L’histoire est simple – ce qu’on lui pardonne, puisque les symboliques de l’incroyable mise en scène compensent sa légèreté. Georgina (Helen Mirren) est mariée à un voleur, le tyran Albert Spica (Michael Gambon) qui possède un prestigieux restaurant de gastronomie française. Lors d’un banal dîner, Georgina fait la rencontre d’un libraire du nom de George (Alan Howard). Dès lors, il s’agit de trouver des tactiques pour donner lieu à un amour interdit, un amour secret, mais ô combien libérateur. Le grand Chef du restaurant Richard Boarst (Richard Bohringer) se retrouve lui aussi impliqué dans la romance, et tente de l’aider à subsister.

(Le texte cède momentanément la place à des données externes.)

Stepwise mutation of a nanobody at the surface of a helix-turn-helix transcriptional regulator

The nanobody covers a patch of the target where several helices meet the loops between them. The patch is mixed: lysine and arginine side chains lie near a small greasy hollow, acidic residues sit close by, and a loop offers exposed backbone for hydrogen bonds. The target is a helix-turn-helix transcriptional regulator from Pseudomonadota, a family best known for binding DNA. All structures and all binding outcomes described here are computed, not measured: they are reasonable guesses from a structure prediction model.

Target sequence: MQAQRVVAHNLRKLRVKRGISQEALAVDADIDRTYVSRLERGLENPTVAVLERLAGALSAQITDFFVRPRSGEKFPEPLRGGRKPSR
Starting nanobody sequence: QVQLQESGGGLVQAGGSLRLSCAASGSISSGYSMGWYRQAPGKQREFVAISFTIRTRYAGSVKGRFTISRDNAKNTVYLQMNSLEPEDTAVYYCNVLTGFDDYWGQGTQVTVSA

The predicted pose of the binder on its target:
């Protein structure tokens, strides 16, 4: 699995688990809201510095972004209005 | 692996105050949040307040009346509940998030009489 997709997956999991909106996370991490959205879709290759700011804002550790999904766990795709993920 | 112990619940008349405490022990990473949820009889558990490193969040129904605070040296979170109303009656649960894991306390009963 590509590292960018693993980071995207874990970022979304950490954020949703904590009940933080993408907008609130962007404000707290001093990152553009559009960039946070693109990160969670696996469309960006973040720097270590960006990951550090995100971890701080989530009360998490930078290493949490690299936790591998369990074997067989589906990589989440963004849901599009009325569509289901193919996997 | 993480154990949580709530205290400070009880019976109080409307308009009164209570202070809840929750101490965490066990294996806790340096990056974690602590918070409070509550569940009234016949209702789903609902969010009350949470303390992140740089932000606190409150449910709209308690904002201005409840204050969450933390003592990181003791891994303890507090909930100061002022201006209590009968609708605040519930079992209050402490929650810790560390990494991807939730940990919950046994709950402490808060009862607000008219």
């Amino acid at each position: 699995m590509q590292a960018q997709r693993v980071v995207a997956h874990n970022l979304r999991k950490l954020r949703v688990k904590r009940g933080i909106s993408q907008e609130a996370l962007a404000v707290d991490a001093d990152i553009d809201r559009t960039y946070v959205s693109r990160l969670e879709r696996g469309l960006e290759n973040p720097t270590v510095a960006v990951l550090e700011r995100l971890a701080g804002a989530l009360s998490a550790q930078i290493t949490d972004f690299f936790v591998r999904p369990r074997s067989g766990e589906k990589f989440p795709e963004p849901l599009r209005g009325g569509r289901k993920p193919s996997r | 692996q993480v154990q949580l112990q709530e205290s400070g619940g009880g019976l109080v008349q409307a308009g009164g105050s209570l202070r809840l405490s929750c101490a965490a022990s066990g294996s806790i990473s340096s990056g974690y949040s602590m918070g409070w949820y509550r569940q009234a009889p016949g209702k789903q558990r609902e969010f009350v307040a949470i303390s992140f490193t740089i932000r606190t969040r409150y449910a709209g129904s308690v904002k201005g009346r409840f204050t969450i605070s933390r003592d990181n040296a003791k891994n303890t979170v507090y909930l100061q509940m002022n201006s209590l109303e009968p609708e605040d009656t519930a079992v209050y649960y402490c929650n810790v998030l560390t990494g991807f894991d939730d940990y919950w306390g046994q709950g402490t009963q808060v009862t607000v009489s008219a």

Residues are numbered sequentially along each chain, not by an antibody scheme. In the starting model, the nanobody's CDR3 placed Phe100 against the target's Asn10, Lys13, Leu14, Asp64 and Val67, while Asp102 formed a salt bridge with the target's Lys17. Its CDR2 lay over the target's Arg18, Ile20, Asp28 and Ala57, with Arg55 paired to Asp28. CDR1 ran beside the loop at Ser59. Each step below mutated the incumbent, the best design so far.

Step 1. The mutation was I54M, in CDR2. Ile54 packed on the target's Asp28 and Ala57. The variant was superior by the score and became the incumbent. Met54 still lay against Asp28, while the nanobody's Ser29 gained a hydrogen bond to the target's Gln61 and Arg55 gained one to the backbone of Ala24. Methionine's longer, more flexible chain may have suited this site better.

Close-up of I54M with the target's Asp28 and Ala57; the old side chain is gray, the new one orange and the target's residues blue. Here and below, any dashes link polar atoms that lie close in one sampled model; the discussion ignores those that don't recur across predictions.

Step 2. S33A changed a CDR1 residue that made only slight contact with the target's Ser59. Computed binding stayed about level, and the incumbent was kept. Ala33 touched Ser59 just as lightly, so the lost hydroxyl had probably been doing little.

La mise en scène du film est extrêmement léchée, donnant à voir la poésie dans l’image, la grâce dans la pantomime, ou la minutie dans la chorégraphie des acteurs. En effet, The Cook, The Thief, His Wife & Her Lover adresse de nombreux clins d’œil a la peinture (de Vermeer, de Van Hoyten), à la littérature ou même à l’histoire de France. L’œuvre de Peter Greenaway est extrêmement riche : de l’architecture (on découvre une symétrie implacable dans chaque lieu, structurant le cadre au même titre que le choix des couleurs du décors et des costumes) à la danse (les personnages évoluent dans le cadre une chorégraphie réglée au millimètre près, les laissant évoluer entre les différents espaces comme dans un ballet) ou à la musique (la composition de Michael Nyman se fait mimétique du ton de l’action – qu’elle soit dramatique, comique ou pathétique), en passant bien évidemment par le théâtre ; le cinéaste accorde un immense soin à la présentation de tous les arts. Il a d’ailleurs choisi le grand couturier Jean-Paul Gaultier pour la création des costumes, tous plus impressionnants les uns que les autres, et le Chef italien Giorgio Locatelli pour la préparation de la nourriture apparaissant à l’écran.

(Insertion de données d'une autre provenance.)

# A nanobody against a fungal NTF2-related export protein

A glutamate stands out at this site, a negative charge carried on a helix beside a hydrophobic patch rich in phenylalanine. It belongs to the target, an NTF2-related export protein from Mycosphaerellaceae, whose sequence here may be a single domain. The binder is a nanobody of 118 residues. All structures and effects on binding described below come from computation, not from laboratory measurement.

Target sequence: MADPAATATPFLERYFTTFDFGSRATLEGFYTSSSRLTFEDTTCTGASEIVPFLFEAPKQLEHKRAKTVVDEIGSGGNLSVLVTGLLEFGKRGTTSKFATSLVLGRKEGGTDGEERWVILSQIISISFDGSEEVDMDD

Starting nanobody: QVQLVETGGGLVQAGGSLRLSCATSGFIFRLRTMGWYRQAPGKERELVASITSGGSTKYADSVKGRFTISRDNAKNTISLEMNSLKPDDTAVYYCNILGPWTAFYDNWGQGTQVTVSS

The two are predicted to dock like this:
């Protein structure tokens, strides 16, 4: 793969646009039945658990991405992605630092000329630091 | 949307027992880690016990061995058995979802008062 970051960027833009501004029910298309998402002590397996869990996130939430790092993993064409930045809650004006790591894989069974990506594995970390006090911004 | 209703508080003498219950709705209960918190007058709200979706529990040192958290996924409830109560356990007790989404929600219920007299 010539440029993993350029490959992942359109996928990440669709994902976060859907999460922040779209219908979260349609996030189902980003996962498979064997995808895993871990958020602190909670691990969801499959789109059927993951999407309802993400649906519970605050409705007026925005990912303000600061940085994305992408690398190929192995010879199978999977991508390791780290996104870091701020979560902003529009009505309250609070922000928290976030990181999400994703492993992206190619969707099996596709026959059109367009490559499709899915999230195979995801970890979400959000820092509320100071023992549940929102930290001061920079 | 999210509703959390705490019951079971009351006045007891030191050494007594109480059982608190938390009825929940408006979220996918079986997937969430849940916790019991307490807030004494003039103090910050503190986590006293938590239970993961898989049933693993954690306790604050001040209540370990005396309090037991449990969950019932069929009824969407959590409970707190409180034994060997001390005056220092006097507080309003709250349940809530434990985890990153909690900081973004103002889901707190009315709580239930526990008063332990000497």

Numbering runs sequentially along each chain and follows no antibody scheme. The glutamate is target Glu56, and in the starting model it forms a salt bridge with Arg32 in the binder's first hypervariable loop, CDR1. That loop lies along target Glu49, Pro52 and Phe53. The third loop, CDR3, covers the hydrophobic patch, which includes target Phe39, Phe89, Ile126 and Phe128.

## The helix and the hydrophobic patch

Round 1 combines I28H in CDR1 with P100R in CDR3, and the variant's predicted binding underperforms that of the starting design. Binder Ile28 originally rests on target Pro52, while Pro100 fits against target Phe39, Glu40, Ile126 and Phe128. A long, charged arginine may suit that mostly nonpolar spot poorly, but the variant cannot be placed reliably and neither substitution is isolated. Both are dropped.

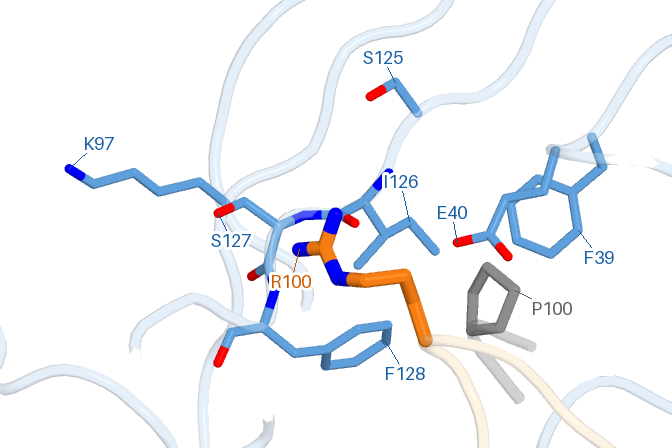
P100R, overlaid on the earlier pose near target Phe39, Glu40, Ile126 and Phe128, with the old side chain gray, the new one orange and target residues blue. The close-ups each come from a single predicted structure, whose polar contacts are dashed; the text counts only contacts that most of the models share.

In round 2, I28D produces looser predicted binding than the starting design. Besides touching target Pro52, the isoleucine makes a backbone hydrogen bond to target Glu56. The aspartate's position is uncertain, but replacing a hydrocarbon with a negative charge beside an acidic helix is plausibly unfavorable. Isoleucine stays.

« Tous les problèmes qui se posent aux cinéastes ont été un jour ou l’autre abordés par les peintres » Peter Greenaway

Ainsi, le décor est tant travaillé qu’il va jusqu’à prendre le pas sur la mise en scène, et reflète les émotions les plus ponctuelles des personnages. Chaque lieu devient un système unifiant la narration (le lieu central étant le restaurant français Le Hollandais) tout en marquant ses fortes oppositions (qu’elles soient dans les caractères des protagonistes ou dans leur mode de vie). On assiste à l’effacement des frontières physiques traditionnelles, afin d’ouvrir le champs à l’intériorité, à l’esprit et le sentiment amoureux.

L’amour guide le film, avant tout par sa cruauté : celle que fait subir Albert Spica sur Georgina. L’ultra-violence conjugale est traduite par de nombreuses lumières rouges, comme celles de la salle de restauration, où le voleur se représente en maître tyrannique. Elle transparaît également dans le jeu d’acteur de Michael Gambon, très exagéré, parfaitement répugnant dans son rôle. Il jure, il crache, il tabasse et mange comme un glouton, choquant encore plus lorsque la délicate Georgina est à ses côtés. Cette agression permanente contraste avec l’amour dévoué, pur et sensuel de l’amant. Dès lors, Greenaway joue avec des images poétiques, revêtant jusqu’aux toilettes une beauté qu’on leur ignorait. Mais tout le romantisme de Georgina et du libraire ne fait qu’accentuer l’aspect tragique de l’œuvre : le film est en effet construit comme une catharsis géante et bien ficelée. Elle secoue le spectateur de frissons devant l’horreur cannibale ou la violence de genre et de classe. Peter Greenaway cherche à purger l’homme de ses vices en les soulignant un à un dans leur extrême, à la manière d’une tragédie grecque. Tous les éléments sont d’ailleurs rassemblés : l’unité de temps (à travers des actes, sous forme d’élégants Menus), celle de lieu (très peu nombreux ni clairement définis, également liés par des travellings monumentaux d’un décors à l’autre) et, celle d’action. On retrouve même le cœur antique, chantant sur des airs d’opéra.

La conclusion de The Cook, The Thief, His Wife & Her Lover est loin de nous laisser sur notre faim. Ce film est d’ailleurs fortement recommandé en ces temps agités, puisqu’il s’agit avant tout d’un récit d’émancipation et d’empowerment comme on les aime. Il est à voir et à revoir, afin de l’apprécier dans toute sa richesse, faite de détails, de subtilités et de minutie.